• WHAT IS EXPECTED
Please retype the listing below exactly as it stands, skipping any pictures.

• DATASET RECORDS
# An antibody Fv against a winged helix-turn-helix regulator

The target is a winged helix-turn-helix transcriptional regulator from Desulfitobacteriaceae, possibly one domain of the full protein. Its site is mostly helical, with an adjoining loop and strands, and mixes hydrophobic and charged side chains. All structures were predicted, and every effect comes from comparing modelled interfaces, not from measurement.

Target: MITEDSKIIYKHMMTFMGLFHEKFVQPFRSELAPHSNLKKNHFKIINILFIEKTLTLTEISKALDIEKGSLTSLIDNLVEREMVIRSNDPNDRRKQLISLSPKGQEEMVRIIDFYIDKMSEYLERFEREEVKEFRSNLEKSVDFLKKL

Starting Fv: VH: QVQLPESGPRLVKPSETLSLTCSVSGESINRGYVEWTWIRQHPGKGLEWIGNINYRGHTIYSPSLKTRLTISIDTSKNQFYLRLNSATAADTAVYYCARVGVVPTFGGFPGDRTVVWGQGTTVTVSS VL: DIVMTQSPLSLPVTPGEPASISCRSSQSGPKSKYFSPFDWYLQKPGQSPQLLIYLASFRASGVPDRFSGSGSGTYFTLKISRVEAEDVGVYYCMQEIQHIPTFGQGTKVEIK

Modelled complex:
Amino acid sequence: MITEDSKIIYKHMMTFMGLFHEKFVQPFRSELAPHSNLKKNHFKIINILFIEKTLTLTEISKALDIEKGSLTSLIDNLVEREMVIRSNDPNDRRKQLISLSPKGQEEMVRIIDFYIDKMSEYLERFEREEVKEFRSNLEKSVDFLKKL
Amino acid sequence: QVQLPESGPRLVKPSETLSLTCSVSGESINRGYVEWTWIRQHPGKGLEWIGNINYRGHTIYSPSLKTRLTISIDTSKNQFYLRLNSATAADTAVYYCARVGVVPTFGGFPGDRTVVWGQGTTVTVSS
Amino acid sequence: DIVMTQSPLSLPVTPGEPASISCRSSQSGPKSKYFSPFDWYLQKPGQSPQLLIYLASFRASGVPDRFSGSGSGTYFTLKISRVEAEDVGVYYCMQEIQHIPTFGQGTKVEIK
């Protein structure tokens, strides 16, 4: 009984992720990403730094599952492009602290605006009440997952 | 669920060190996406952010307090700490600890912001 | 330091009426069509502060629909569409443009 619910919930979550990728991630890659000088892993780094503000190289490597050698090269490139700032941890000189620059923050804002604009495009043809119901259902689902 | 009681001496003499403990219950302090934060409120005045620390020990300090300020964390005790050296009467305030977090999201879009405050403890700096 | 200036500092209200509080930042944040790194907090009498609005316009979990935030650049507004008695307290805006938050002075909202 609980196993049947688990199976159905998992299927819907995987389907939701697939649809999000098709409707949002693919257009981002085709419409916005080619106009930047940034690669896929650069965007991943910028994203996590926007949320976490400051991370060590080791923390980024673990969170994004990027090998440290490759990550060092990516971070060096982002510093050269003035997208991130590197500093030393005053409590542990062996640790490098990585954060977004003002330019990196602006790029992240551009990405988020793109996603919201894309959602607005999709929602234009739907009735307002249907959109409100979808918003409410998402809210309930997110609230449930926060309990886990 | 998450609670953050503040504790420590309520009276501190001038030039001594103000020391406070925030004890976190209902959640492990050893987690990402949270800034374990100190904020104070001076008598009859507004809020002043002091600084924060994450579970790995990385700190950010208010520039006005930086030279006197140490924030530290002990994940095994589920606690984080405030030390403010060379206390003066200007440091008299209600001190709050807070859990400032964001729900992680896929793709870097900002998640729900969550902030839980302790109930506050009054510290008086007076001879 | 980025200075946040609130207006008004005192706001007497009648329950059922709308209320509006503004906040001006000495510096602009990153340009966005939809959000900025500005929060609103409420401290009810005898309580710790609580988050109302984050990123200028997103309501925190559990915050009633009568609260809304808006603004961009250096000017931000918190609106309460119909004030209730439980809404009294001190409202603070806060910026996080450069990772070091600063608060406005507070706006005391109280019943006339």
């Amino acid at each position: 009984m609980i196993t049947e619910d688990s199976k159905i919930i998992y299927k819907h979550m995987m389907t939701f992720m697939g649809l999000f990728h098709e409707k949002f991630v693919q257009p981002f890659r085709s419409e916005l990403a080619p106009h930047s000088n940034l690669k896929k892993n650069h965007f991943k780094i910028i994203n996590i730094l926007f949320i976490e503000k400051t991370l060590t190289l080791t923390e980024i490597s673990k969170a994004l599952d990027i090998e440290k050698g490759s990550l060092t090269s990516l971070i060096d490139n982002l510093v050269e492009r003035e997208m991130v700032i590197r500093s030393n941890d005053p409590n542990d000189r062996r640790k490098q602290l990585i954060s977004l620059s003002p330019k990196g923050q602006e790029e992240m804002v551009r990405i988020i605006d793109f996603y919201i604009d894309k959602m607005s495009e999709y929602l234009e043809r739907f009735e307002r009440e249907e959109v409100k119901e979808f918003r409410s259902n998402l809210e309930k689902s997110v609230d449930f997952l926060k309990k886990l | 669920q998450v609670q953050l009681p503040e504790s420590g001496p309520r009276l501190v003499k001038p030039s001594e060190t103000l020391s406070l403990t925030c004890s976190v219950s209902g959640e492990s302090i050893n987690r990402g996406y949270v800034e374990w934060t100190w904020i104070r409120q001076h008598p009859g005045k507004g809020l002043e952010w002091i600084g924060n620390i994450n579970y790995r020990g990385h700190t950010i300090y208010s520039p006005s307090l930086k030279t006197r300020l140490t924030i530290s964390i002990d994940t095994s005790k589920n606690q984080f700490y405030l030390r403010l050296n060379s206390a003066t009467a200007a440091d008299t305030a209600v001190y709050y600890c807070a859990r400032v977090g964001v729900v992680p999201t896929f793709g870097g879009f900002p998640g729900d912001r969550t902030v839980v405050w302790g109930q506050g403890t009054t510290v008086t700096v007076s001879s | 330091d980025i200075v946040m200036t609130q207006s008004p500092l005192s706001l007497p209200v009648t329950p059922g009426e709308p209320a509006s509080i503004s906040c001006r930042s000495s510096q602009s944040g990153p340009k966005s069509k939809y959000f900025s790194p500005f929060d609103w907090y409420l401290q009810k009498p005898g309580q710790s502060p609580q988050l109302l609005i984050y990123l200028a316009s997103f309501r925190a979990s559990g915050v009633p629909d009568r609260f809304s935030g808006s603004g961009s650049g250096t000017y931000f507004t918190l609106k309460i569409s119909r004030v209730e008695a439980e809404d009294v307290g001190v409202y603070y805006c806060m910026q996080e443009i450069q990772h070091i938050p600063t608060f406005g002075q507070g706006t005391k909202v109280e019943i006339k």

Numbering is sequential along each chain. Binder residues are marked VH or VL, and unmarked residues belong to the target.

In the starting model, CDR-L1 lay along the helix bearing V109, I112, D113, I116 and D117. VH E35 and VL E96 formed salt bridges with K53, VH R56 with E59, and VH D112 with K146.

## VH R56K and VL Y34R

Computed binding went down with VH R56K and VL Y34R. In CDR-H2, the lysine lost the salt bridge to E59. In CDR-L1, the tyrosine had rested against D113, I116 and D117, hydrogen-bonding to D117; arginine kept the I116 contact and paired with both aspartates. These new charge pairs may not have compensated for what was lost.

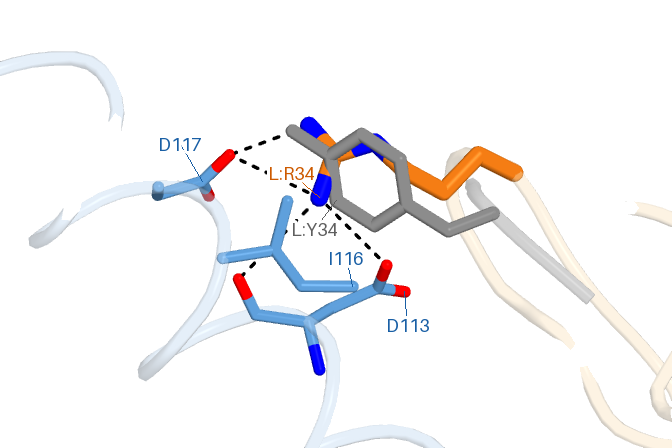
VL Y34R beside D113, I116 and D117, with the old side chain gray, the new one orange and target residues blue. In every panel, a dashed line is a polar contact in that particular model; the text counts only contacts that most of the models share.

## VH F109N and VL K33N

• WRITTEN REPLY
# An antibody Fv against a winged helix-turn-helix regulator

The target is a winged helix-turn-helix transcriptional regulator from Desulfitobacteriaceae, possibly one domain of the full protein. Its site is mostly helical, with an adjoining loop and strands, and mixes hydrophobic and charged side chains. All structures were predicted, and every effect comes from comparing modelled interfaces, not from measurement.

Target: MITEDSKIIYKHMMTFMGLFHEKFVQPFRSELAPHSNLKKNHFKIINILFIEKTLTLTEISKALDIEKGSLTSLIDNLVEREMVIRSNDPNDRRKQLISLSPKGQEEMVRIIDFYIDKMSEYLERFEREEVKEFRSNLEKSVDFLKKL

Starting Fv: VH: QVQLPESGPRLVKPSETLSLTCSVSGESINRGYVEWTWIRQHPGKGLEWIGNINYRGHTIYSPSLKTRLTISIDTSKNQFYLRLNSATAADTAVYYCARVGVVPTFGGFPGDRTVVWGQGTTVTVSS VL: DIVMTQSPLSLPVTPGEPASISCRSSQSGPKSKYFSPFDWYLQKPGQSPQLLIYLASFRASGVPDRFSGSGSGTYFTLKISRVEAEDVGVYYCMQEIQHIPTFGQGTKVEIK

Modelled complex:
Amino acid sequence: MITEDSKIIYKHMMTFMGLFHEKFVQPFRSELAPHSNLKKNHFKIINILFIEKTLTLTEISKALDIEKGSLTSLIDNLVEREMVIRSNDPNDRRKQLISLSPKGQEEMVRIIDFYIDKMSEYLERFEREEVKEFRSNLEKSVDFLKKL
Amino acid sequence: QVQLPESGPRLVKPSETLSLTCSVSGESINRGYVEWTWIRQHPGKGLEWIGNINYRGHTIYSPSLKTRLTISIDTSKNQFYLRLNSATAADTAVYYCARVGVVPTFGGFPGDRTVVWGQGTTVTVSS
Amino acid sequence: DIVMTQSPLSLPVTPGEPASISCRSSQSGPKSKYFSPFDWYLQKPGQSPQLLIYLASFRASGVPDRFSGSGSGTYFTLKISRVEAEDVGVYYCMQEIQHIPTFGQGTKVEIK
């Protein structure tokens, strides 16, 4: 009984992720990403730094599952492009602290605006009440997952 | 669920060190996406952010307090700490600890912001 | 330091009426069509502060629909569409443009 619910919930979550990728991630890659000088892993780094503000190289490597050698090269490139700032941890000189620059923050804002604009495009043809119901259902689902 | 009681001496003499403990219950302090934060409120005045620390020990300090300020964390005790050296009467305030977090999201879009405050403890700096 | 200036500092209200509080930042944040790194907090009498609005316009979990935030650049507004008695307290805006938050002075909202 609980196993049947688990199976159905998992299927819907995987389907939701697939649809999000098709409707949002693919257009981002085709419409916005080619106009930047940034690669896929650069965007991943910028994203996590926007949320976490400051991370060590080791923390980024673990969170994004990027090998440290490759990550060092990516971070060096982002510093050269003035997208991130590197500093030393005053409590542990062996640790490098990585954060977004003002330019990196602006790029992240551009990405988020793109996603919201894309959602607005999709929602234009739907009735307002249907959109409100979808918003409410998402809210309930997110609230449930926060309990886990 | 998450609670953050503040504790420590309520009276501190001038030039001594103000020391406070925030004890976190209902959640492990050893987690990402949270800034374990100190904020104070001076008598009859507004809020002043002091600084924060994450579970790995990385700190950010208010520039006005930086030279006197140490924030530290002990994940095994589920606690984080405030030390403010060379206390003066200007440091008299209600001190709050807070859990400032964001729900992680896929793709870097900002998640729900969550902030839980302790109930506050009054510290008086007076001879 | 980025200075946040609130207006008004005192706001007497009648329950059922709308209320509006503004906040001006000495510096602009990153340009966005939809959000900025500005929060609103409420401290009810005898309580710790609580988050109302984050990123200028997103309501925190559990915050009633009568609260809304808006603004961009250096000017931000918190609106309460119909004030209730439980809404009294001190409202603070806060910026996080450069990772070091600063608060406005507070706006005391109280019943006339």
């Amino acid at each position: 009984m609980i196993t049947e619910d688990s199976k159905i919930i998992y299927k819907h979550m995987m389907t939701f992720m697939g649809l999000f990728h098709e409707k949002f991630v693919q257009p981002f890659r085709s419409e916005l990403a080619p106009h930047s000088n940034l690669k896929k892993n650069h965007f991943k780094i910028i994203n996590i730094l926007f949320i976490e503000k400051t991370l060590t190289l080791t923390e980024i490597s673990k969170a994004l599952d990027i090998e440290k050698g490759s990550l060092t090269s990516l971070i060096d490139n982002l510093v050269e492009r003035e997208m991130v700032i590197r500093s030393n941890d005053p409590n542990d000189r062996r640790k490098q602290l990585i954060s977004l620059s003002p330019k990196g923050q602006e790029e992240m804002v551009r990405i988020i605006d793109f996603y919201i604009d894309k959602m607005s495009e999709y929602l234009e043809r739907f009735e307002r009440e249907e959109v409100k119901e979808f918003r409410s259902n998402l809210e309930k689902s997110v609230d449930f997952l926060k309990k886990l | 669920q998450v609670q953050l009681p503040e504790s420590g001496p309520r009276l501190v003499k001038p030039s001594e060190t103000l020391s406070l403990t925030c004890s976190v219950s209902g959640e492990s302090i050893n987690r990402g996406y949270v800034e374990w934060t100190w904020i104070r409120q001076h008598p009859g005045k507004g809020l002043e952010w002091i600084g924060n620390i994450n579970y790995r020990g990385h700190t950010i300090y208010s520039p006005s307090l930086k030279t006197r300020l140490t924030i530290s964390i002990d994940t095994s005790k589920n606690q984080f700490y405030l030390r403010l050296n060379s206390a003066t009467a200007a440091d008299t305030a209600v001190y709050y600890c807070a859990r400032v977090g964001v729900v992680p999201t896929f793709g870097g879009f900002p998640g729900d912001r969550t902030v839980v405050w302790g109930q506050g403890t009054t510290v008086t700096v007076s001879s | 330091d980025i200075v946040m200036t609130q207006s008004p500092l005192s706001l007497p209200v009648t329950p059922g009426e709308p209320a509006s509080i503004s906040c001006r930042s000495s510096q602009s944040g990153p340009k966005s069509k939809y959000f900025s790194p500005f929060d609103w907090y409420l401290q009810k009498p005898g309580q710790s502060p609580q988050l109302l609005i984050y990123l200028a316009s997103f309501r925190a979990s559990g915050v009633p629909d009568r609260f809304s935030g808006s603004g961009s650049g250096t000017y931000f507004t918190l609106k309460i569409s119909r004030v209730e008695a439980e809404d009294v307290g001190v409202y603070y805006c806060m910026q996080e443009i450069q990772h070091i938050p600063t608060f406005g002075q507070g706006t005391k909202v109280e019943i006339k």

Numbering is sequential along each chain. Binder residues are marked VH or VL, and unmarked residues belong to the target.

In the starting model, CDR-L1 lay along the helix bearing V109, I112, D113, I116 and D117. VH E35 and VL E96 formed salt bridges with K53, VH R56 with E59, and VH D112 with K146.

## VH R56K and VL Y34R

Computed binding went down with VH R56K and VL Y34R. In CDR-H2, the lysine lost the salt bridge to E59. In CDR-L1, the tyrosine had rested against D113, I116 and D117, hydrogen-bonding to D117; arginine kept the I116 contact and paired with both aspartates. These new charge pairs may not have compensated for what was lost.

VL Y34R beside D113, I116 and D117, with the old side chain gray, the new one orange and target residues blue. In every panel, a dashed line is a polar contact in that particular model; the text counts only contacts that most of the models share.

## VH F109N and VL K33N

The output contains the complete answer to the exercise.